YOUR ASSIGNMENT:
Would you reproduce, without any alteration, the lines from the opening line of the entries through the line that has "The target was" in it?
________________
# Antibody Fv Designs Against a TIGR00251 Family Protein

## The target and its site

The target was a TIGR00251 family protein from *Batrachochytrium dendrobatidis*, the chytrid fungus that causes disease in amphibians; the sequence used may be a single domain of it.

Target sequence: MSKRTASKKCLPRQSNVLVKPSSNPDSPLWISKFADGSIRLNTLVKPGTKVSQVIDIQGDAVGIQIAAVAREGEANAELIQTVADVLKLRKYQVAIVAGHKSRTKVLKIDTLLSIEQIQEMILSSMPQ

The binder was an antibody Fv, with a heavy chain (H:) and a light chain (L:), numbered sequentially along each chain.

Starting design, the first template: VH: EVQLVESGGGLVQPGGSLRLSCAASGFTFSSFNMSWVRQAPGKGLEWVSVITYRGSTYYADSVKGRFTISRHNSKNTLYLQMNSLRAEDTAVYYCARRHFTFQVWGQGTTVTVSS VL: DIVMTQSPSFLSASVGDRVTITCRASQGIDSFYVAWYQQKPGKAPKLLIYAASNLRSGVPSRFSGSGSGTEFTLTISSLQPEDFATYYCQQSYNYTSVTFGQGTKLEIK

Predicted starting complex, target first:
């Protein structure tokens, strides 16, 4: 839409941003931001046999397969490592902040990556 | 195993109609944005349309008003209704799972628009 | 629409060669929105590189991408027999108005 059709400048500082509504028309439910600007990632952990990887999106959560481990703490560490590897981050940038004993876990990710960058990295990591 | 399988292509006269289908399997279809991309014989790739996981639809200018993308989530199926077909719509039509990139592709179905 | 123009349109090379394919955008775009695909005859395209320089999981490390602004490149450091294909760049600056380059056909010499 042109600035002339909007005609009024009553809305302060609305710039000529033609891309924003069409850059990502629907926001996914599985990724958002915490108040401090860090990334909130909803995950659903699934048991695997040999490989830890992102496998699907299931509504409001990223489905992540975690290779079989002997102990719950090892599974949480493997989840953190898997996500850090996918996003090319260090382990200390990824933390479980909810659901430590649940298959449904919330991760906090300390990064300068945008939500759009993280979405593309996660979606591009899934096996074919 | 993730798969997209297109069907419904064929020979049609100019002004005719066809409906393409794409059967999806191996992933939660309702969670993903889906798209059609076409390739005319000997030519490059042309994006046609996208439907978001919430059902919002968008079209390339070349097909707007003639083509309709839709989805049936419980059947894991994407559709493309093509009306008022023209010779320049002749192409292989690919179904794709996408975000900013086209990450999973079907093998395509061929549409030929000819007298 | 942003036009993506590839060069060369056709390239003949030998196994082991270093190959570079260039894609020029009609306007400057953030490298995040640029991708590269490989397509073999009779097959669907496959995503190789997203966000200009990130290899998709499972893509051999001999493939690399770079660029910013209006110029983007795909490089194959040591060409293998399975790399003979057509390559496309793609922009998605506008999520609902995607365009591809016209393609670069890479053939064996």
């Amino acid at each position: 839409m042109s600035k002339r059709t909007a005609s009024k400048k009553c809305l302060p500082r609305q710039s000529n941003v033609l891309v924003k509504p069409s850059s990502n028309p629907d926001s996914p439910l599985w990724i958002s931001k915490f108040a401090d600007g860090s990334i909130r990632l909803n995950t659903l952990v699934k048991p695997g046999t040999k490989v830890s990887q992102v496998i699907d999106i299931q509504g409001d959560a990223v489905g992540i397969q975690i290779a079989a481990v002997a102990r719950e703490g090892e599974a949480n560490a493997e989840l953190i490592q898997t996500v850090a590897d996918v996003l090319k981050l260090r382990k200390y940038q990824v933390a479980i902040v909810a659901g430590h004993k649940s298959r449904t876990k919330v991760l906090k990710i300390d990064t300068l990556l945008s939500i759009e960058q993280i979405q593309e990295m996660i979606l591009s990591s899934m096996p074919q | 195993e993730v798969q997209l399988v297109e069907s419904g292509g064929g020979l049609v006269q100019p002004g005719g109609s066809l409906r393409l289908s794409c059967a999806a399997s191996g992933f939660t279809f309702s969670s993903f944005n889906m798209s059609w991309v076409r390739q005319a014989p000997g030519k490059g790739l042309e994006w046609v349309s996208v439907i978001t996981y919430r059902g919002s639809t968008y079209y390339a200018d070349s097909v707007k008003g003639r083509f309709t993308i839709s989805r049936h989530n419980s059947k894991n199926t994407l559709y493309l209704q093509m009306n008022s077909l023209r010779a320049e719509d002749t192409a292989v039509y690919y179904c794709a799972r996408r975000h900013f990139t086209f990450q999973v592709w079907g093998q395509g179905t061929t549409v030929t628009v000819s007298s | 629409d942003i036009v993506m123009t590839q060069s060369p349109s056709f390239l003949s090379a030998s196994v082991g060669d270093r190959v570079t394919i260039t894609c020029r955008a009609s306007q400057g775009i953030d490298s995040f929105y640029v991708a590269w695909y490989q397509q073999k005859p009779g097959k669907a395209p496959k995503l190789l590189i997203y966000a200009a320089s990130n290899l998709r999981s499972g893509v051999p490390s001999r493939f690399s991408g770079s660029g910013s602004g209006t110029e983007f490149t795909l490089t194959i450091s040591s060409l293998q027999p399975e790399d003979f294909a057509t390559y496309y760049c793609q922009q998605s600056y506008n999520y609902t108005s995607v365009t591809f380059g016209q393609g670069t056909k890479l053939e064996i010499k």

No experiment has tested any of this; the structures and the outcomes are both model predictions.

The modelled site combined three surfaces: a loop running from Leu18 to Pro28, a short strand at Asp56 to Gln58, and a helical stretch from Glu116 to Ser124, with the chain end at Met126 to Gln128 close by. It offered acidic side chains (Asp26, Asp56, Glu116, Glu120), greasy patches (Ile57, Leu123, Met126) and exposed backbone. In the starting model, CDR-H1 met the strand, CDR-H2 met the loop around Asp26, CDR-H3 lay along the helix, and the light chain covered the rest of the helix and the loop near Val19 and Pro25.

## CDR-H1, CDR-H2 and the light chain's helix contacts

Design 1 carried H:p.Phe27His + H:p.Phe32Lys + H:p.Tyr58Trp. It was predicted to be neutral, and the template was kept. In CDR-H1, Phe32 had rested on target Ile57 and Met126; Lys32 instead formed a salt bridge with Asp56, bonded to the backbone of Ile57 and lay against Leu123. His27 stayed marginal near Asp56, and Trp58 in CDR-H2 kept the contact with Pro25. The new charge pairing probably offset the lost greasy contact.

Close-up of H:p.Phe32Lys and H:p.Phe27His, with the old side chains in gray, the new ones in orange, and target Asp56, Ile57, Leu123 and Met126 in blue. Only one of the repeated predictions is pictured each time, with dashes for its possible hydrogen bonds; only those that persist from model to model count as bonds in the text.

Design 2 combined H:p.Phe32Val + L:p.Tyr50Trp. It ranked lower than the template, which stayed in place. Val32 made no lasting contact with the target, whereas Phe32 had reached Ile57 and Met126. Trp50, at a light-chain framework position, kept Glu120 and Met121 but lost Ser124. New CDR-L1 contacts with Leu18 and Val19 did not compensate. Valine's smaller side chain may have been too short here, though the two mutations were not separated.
________________
ANSWER TO THIS EXERCISE:
# Antibody Fv Designs Against a TIGR00251 Family Protein

## The target and its site

The target was a TIGR00251 family protein from *Batrachochytrium dendrobatidis*, the chytrid fungus that causes disease in amphibians; the sequence used may be a single domain of it.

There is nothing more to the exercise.